Friday, August 6, 2010

Leadership Summit Highlights


T. D. Jakes (senior pastor, Potters House, Dallas TX)

“When people are passionate about what they do, they are far more effective in what they do.”

“Leadership is transition. It’s not maintaining.”

“People follow people who move. People who take action. People who take risks.”

You want to make sure the vision doesn’t get “diluted or polluted”.

“People are passionate when you ask them to do something when it’s within their reach.”

“When God gives you people, He’s given you something he really cares about.”

“Passion is more than emotionalism. Passion is the fuel that makes the engine go.”

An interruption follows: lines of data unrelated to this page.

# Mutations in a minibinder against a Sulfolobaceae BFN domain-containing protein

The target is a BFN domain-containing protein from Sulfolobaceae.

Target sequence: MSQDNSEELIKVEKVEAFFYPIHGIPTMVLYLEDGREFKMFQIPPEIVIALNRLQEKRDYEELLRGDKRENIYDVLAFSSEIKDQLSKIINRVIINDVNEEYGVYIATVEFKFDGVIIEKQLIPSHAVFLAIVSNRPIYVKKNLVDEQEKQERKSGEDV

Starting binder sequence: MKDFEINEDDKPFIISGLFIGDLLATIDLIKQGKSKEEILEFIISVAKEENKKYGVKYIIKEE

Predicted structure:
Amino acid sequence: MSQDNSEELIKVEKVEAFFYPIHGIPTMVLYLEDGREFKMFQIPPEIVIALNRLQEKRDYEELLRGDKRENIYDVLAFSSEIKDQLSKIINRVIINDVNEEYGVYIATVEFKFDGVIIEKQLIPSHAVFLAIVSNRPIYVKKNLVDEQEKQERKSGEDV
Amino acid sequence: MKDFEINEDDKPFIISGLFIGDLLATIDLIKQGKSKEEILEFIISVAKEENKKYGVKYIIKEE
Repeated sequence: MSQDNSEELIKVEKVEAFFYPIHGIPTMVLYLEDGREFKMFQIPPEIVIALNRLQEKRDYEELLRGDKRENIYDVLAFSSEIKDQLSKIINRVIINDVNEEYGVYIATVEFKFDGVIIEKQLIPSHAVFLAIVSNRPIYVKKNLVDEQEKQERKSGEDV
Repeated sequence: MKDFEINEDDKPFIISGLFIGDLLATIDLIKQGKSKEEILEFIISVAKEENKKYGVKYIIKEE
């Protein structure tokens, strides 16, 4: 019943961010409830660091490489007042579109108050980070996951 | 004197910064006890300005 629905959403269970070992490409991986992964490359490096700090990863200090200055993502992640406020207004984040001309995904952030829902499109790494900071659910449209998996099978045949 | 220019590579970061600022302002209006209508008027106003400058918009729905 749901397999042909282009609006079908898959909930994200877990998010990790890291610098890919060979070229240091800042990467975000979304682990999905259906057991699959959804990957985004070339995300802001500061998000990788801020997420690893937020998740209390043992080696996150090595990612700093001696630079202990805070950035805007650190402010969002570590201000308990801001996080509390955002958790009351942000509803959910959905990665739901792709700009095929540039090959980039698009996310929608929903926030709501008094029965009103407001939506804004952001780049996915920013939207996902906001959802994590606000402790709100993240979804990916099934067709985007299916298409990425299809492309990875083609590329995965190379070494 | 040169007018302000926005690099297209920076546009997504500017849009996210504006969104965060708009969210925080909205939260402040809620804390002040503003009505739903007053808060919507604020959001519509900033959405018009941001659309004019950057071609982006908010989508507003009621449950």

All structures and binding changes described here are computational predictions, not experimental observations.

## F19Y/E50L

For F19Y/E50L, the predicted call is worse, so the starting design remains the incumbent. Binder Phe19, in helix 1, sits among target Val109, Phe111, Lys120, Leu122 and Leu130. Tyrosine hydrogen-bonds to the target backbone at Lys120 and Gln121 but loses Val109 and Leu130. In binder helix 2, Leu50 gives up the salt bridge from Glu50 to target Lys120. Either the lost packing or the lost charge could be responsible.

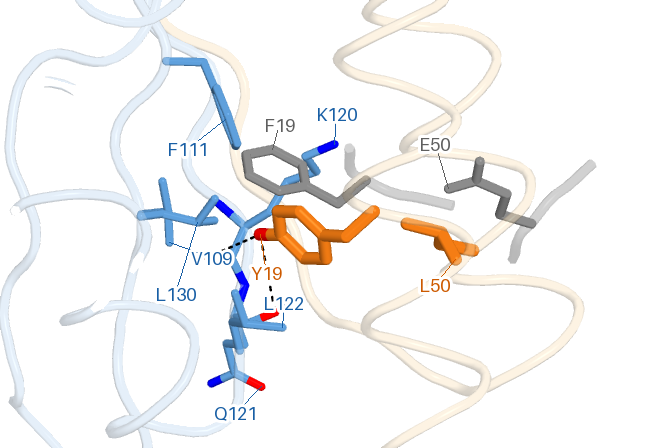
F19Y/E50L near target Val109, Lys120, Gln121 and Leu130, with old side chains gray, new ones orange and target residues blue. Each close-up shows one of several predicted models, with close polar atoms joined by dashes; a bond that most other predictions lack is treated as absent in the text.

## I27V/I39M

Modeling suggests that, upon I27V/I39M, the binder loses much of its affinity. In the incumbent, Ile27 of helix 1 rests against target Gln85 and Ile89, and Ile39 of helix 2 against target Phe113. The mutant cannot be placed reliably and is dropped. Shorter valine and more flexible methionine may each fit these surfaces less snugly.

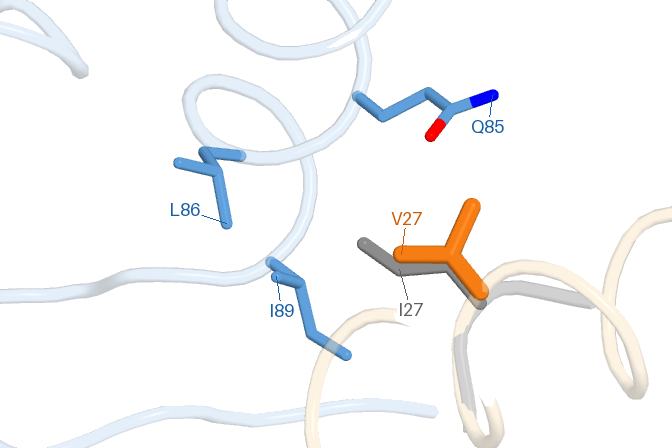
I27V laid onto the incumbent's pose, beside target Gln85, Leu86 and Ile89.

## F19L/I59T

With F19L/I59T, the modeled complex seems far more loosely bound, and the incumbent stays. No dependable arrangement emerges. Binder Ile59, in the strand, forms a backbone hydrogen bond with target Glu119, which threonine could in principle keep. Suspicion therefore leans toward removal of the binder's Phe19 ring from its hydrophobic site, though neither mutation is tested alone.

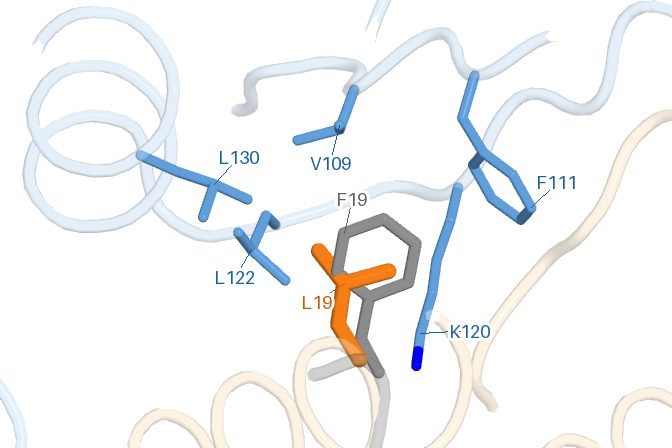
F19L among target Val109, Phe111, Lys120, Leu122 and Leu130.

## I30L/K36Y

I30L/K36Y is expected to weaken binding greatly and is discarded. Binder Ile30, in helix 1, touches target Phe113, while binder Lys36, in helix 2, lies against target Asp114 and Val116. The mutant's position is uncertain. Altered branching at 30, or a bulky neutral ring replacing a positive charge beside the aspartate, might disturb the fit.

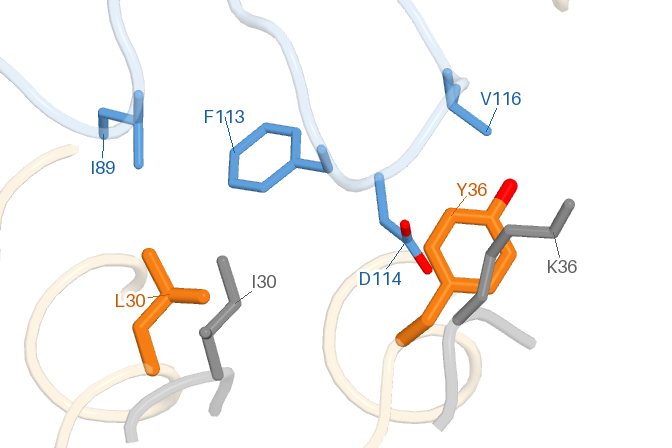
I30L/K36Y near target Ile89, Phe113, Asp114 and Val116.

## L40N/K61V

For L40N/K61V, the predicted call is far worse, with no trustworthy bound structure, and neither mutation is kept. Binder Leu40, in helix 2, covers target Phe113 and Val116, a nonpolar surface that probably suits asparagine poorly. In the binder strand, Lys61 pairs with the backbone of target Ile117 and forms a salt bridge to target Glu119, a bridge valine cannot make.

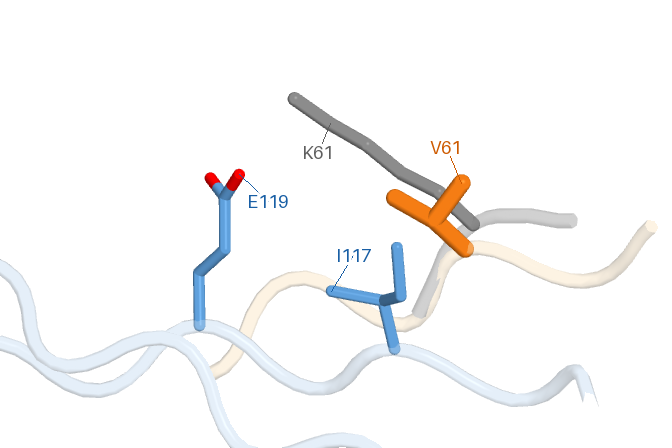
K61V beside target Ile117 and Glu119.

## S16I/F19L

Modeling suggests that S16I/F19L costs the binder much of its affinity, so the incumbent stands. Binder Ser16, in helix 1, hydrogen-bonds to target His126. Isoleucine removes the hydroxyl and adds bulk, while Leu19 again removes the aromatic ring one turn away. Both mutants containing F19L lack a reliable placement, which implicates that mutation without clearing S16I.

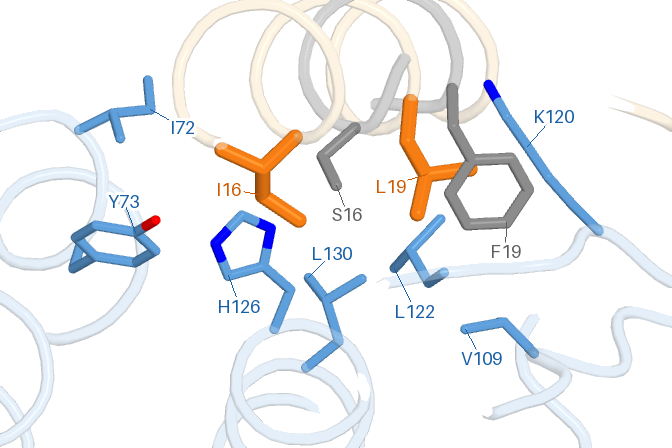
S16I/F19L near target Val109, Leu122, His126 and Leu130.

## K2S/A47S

“If you only surround yourself with people who do what you do, they only compete with you but they don’t complete you.”

“When Jesus picked the 12 disciples, He didn’t pick one rabbi.”

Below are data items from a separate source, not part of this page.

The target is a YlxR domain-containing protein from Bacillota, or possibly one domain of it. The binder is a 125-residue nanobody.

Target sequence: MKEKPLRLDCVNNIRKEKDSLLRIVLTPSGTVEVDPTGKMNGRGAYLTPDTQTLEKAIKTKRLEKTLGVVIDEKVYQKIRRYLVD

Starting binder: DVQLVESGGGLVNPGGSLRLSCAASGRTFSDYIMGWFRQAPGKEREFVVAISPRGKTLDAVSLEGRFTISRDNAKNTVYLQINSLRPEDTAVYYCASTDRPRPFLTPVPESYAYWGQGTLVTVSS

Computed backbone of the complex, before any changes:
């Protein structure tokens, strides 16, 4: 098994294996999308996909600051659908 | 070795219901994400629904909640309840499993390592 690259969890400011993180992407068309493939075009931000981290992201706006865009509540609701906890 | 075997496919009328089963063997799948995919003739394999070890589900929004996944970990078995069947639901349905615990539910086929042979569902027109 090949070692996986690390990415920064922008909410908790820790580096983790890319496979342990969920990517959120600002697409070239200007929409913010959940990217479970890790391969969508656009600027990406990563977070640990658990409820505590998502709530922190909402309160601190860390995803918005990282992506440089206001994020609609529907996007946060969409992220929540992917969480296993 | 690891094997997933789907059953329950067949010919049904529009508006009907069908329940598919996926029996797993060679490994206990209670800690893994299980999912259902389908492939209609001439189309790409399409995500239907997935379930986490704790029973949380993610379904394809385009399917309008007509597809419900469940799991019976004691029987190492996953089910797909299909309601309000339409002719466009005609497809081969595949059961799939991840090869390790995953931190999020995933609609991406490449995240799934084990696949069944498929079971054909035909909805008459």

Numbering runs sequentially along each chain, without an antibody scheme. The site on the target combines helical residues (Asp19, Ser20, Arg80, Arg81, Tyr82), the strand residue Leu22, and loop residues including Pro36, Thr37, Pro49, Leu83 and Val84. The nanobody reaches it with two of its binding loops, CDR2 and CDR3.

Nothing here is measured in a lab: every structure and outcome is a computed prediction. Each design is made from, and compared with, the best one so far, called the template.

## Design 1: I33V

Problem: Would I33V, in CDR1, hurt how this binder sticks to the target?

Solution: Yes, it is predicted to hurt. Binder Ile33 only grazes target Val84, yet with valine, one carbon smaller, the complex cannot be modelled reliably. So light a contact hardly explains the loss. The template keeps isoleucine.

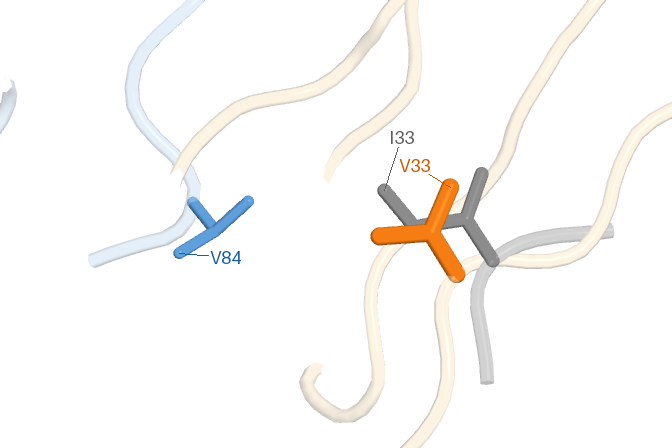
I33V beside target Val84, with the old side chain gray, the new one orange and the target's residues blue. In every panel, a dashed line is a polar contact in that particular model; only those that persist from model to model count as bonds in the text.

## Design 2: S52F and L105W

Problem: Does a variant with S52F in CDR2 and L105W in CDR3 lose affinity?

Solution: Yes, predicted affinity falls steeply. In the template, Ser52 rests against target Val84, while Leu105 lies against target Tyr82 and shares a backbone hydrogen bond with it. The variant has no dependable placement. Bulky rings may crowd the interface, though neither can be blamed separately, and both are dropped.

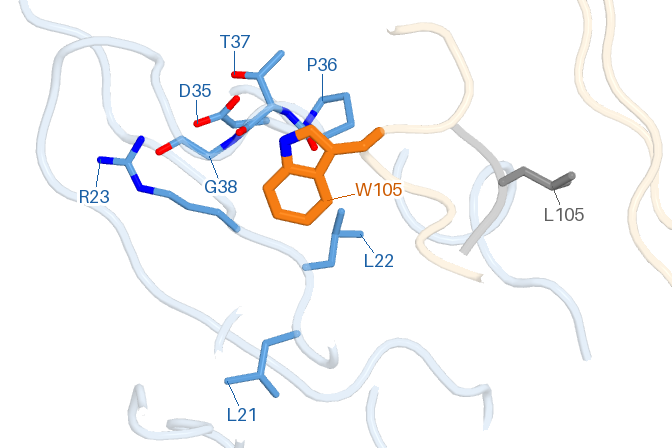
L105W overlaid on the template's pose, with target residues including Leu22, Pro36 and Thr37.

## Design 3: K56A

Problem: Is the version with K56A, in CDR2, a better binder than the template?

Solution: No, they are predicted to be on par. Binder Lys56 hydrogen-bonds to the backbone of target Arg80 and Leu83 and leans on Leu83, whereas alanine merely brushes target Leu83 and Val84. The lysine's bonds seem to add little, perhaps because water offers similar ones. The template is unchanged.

“If you have 2 or 3 confidants in your lifetime, you are a blessed person.”

“Don’t try to hold people too tightly who are meant to come and go.”

“You need to keep at least one ear-cutter on the team.”

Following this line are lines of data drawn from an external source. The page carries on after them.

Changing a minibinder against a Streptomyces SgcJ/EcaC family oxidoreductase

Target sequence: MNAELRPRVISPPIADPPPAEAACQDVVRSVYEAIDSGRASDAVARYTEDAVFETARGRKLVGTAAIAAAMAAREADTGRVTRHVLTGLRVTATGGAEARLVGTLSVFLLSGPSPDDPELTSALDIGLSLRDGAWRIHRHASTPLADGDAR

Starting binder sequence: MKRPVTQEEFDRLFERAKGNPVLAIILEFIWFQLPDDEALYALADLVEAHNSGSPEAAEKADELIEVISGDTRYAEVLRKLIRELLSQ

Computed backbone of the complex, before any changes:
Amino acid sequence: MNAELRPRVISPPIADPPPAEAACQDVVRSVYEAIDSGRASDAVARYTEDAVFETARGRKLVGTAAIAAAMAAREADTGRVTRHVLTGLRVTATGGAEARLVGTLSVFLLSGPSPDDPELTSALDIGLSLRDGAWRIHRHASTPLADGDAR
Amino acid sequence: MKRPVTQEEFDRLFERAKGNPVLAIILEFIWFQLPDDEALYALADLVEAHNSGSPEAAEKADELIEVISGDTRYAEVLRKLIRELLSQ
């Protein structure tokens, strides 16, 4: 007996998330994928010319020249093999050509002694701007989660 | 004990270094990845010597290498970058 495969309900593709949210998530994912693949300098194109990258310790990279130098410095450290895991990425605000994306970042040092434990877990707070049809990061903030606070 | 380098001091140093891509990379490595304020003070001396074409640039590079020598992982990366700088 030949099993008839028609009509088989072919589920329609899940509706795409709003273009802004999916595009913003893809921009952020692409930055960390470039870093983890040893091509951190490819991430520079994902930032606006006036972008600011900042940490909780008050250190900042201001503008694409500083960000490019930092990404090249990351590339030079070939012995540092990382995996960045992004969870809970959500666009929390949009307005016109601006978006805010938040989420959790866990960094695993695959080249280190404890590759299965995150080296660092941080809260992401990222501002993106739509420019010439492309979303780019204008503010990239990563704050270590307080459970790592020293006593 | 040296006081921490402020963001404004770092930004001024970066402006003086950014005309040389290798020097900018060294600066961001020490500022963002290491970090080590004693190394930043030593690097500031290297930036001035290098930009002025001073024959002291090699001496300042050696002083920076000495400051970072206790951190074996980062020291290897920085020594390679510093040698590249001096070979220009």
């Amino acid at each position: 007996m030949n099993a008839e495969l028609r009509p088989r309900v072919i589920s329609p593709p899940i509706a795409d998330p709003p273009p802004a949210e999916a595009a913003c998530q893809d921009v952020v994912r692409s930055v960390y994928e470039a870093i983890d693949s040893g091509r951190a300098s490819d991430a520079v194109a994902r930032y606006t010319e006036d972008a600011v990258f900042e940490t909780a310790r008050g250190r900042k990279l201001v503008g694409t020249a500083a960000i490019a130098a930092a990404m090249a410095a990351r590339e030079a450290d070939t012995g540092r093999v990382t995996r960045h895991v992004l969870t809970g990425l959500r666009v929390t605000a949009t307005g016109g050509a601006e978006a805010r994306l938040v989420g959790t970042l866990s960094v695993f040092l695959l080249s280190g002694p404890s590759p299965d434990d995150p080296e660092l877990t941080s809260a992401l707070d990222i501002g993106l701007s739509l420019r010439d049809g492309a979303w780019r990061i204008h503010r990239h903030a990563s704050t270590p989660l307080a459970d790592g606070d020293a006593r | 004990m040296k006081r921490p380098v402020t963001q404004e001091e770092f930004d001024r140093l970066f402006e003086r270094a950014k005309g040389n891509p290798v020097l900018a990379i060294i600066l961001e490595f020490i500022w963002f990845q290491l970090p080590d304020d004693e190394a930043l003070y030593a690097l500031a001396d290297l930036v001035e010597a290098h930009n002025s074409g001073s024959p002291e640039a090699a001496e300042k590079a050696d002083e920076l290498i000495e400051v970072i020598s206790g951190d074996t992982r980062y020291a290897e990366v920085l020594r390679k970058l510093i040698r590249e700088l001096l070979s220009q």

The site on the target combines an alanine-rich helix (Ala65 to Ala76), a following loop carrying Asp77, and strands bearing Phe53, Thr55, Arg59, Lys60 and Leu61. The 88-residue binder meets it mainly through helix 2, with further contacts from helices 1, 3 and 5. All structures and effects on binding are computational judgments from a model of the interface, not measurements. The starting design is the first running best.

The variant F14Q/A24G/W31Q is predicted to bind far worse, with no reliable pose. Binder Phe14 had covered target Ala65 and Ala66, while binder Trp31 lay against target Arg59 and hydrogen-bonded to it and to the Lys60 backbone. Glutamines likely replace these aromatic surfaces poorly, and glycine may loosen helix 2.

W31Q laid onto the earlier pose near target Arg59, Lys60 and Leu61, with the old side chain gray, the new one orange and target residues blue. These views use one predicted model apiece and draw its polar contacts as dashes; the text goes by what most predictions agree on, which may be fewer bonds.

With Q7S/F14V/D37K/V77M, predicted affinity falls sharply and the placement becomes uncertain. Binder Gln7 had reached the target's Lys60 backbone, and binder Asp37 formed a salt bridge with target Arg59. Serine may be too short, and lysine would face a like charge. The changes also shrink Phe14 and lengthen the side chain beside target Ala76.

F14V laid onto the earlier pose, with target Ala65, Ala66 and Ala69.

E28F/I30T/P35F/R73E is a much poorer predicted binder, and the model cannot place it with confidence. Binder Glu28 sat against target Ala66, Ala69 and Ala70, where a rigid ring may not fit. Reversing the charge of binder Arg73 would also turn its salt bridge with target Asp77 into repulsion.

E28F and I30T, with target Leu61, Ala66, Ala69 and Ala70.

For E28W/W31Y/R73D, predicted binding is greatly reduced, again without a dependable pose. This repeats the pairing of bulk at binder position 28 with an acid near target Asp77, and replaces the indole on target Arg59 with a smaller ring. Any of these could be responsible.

“Joshua was a fighter. He wasn’t a brief case carrier.”

“You don’t want to kill the fight. You want to direct them to the target.”

“You can’t be led by someone you can’t read well.”

“When my heart is overwhelmed, I go to the Rock that is higher than me.”



Dan Pink (author, Drive)

One of the problems that we have in our organizations is that we make the wrong assumptions about people.”

“One of the false assumptions is that people are machines.”

Another false assumption is that “human begins are blobs.”

“Our nature is to be active and engaged.”

People need: autonomy, mastery and purpose

“Management wasn’t delivered to us from God.”

“Management is a technology designed to get compliance.”

“We want engagement. Management doesn’t lead to engagement. Self-direction leads to engagement.”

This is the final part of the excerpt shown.